Edit: you give more details so... I think the best way is to experiment a little with both a main-memory dedicated graph library and with a DBMS-based solution, then evaluate carefully pros and cons of both solutions.
For example: a DBMS need to be installed (if you don't use an "embeddable" DBMS like SQLite), only you know if/where your application needs to be deployed and what your users are. On the other hand, a DBMS gives you immediate benefits, like persistence (I don't know what support graph libraries gives for persisting their graphs), transactions management and countless other. Are these relevant for your application? Again, only you know.
The first option you mentioned seems best. If your graph won't have many edges (|E|=O(|V|)) then you might earn better complexity of time and space using Dictionary:
var graph = new Dictionary<Vertex, HashSet<Vertex>>();
An interesting graph library is QuickGraph. Never used it but it seems promising :)

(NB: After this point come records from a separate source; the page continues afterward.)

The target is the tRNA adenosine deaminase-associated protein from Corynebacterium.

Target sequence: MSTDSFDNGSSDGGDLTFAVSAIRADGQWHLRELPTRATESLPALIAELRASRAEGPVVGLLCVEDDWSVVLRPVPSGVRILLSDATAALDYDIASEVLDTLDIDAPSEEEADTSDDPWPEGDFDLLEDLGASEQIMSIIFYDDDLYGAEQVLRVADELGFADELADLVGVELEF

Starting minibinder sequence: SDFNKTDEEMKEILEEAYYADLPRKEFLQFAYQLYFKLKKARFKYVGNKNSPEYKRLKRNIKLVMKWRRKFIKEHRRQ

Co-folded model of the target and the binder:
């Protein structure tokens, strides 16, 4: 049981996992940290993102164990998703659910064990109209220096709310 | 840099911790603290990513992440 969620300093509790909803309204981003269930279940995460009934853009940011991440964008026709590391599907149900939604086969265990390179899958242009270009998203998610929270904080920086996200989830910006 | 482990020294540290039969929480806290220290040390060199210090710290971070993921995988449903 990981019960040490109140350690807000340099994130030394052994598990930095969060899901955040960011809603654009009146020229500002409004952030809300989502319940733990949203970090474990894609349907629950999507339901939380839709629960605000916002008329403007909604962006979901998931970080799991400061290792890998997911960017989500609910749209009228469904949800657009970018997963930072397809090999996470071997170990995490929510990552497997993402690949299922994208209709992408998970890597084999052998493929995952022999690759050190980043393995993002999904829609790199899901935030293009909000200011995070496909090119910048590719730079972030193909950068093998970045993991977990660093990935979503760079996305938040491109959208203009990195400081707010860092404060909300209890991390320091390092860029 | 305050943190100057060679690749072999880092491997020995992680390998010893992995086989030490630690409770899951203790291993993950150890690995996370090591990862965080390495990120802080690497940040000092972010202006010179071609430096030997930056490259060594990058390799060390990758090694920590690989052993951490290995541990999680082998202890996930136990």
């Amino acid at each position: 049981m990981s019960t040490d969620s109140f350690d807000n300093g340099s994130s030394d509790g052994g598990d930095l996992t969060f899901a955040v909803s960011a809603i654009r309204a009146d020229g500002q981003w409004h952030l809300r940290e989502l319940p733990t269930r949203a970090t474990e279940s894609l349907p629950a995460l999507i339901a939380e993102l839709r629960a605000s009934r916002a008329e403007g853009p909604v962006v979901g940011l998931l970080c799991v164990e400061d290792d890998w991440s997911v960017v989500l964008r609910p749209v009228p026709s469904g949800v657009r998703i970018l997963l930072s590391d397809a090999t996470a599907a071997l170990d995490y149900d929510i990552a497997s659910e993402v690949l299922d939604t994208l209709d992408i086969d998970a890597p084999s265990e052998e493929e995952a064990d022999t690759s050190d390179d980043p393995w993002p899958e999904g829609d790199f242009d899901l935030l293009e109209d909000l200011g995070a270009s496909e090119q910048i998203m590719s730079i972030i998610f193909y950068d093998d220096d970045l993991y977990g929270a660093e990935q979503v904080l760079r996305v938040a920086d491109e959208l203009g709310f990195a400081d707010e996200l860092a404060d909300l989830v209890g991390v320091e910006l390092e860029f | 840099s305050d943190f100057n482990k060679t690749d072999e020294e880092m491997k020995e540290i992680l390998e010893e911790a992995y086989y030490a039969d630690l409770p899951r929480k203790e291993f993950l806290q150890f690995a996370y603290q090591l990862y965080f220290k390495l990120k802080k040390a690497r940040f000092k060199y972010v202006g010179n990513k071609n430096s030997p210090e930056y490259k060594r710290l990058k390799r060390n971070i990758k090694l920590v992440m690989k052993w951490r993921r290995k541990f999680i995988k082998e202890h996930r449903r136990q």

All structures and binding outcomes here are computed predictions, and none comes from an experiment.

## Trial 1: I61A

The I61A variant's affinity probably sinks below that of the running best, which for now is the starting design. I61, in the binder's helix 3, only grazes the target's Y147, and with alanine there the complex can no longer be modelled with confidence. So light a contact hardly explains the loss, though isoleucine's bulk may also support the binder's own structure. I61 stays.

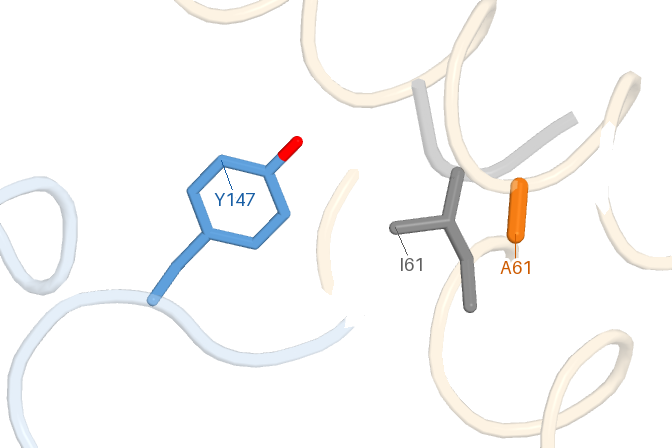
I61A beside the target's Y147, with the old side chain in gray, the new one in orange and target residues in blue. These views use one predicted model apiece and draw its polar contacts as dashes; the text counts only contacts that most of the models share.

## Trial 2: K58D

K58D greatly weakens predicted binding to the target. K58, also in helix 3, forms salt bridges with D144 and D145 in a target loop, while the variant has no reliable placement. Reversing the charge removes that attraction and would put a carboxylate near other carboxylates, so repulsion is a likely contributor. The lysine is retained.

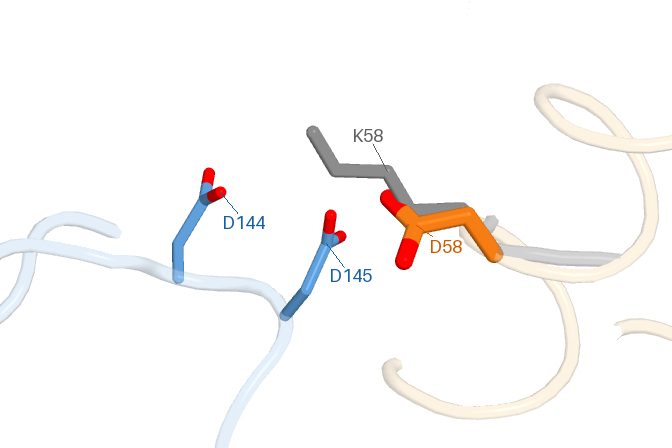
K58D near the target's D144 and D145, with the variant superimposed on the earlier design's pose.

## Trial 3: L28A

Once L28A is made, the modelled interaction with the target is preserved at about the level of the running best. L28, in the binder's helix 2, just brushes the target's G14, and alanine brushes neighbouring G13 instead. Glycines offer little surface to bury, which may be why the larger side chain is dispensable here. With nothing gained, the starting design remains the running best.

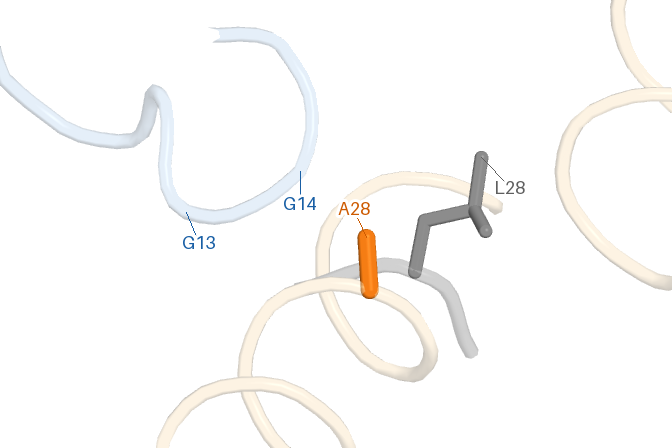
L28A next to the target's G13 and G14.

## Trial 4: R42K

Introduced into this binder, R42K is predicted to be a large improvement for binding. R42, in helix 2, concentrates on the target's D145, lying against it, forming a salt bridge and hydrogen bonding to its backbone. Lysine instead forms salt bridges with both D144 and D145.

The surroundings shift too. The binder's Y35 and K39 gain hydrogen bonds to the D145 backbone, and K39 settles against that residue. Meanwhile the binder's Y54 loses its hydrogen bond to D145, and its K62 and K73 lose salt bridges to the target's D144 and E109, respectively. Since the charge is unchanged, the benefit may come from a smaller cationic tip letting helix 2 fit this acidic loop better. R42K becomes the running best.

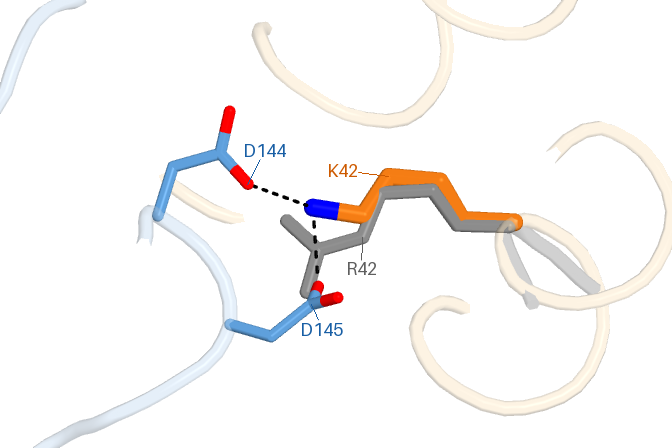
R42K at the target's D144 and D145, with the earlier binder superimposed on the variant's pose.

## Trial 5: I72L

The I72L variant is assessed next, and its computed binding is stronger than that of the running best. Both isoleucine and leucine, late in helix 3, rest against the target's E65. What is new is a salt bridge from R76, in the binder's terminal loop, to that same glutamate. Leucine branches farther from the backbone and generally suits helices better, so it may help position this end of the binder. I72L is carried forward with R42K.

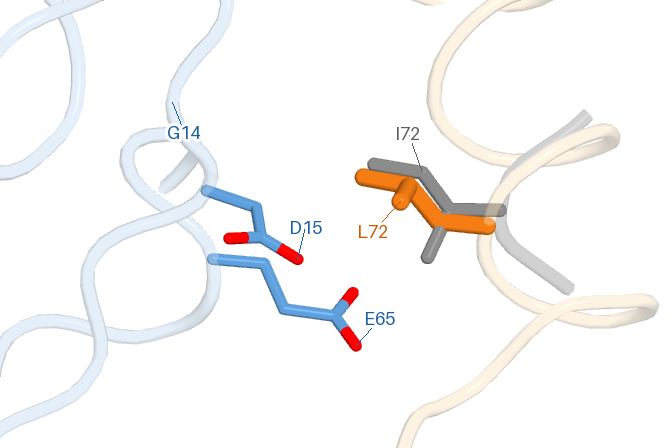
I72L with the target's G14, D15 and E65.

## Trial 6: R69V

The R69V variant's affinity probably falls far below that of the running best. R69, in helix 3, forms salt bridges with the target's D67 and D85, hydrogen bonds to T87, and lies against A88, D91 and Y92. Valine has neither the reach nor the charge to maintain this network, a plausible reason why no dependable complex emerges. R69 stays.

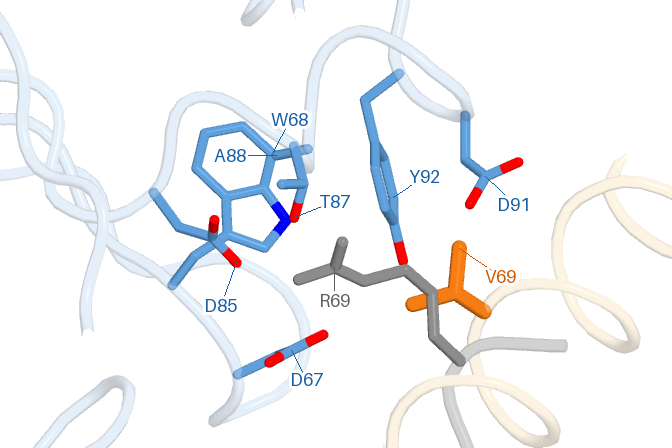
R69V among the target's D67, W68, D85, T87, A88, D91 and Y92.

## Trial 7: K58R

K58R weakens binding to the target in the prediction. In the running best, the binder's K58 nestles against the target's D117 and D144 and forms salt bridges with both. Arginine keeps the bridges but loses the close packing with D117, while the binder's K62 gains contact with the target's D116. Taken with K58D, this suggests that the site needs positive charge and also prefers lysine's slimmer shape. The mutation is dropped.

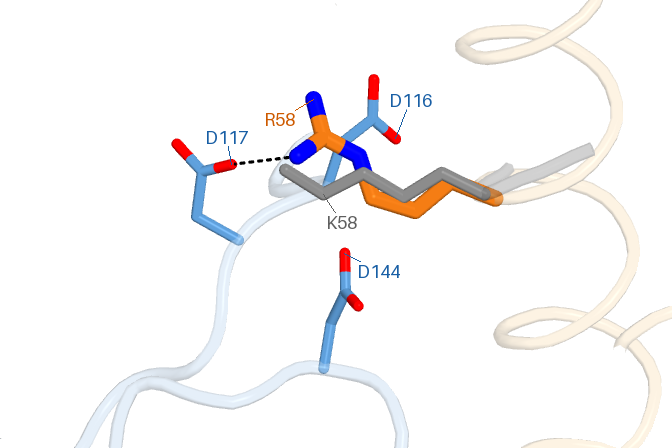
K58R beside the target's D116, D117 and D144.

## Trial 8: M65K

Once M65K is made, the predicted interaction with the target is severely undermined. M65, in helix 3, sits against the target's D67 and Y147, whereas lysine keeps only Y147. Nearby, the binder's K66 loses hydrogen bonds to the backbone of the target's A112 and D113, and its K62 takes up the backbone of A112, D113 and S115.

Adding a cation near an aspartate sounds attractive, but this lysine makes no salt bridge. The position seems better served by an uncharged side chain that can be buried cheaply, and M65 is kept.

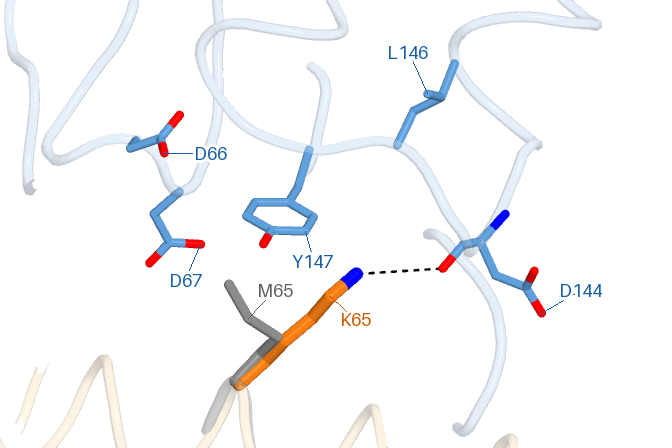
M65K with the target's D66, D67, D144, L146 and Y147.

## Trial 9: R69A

I wrote and designed quite a few graph algorithms for various programming contests and in production code. And I noticed that every time I need one, I have to develop it from scratch, assembling together concepts from graph theory (BFS, DFS, topological sorting etc).
Perhaps a lack of experience is a reason, but it seems to me that there's still no reasonable general-purpose query language to solve graph problems. Pick a couple of general-purpose graph libraries and solve your particular task in a programming (not query!) language. That will give you best performance and space consumption, but will also require understanding of graph theory basic concepts and of their limitations.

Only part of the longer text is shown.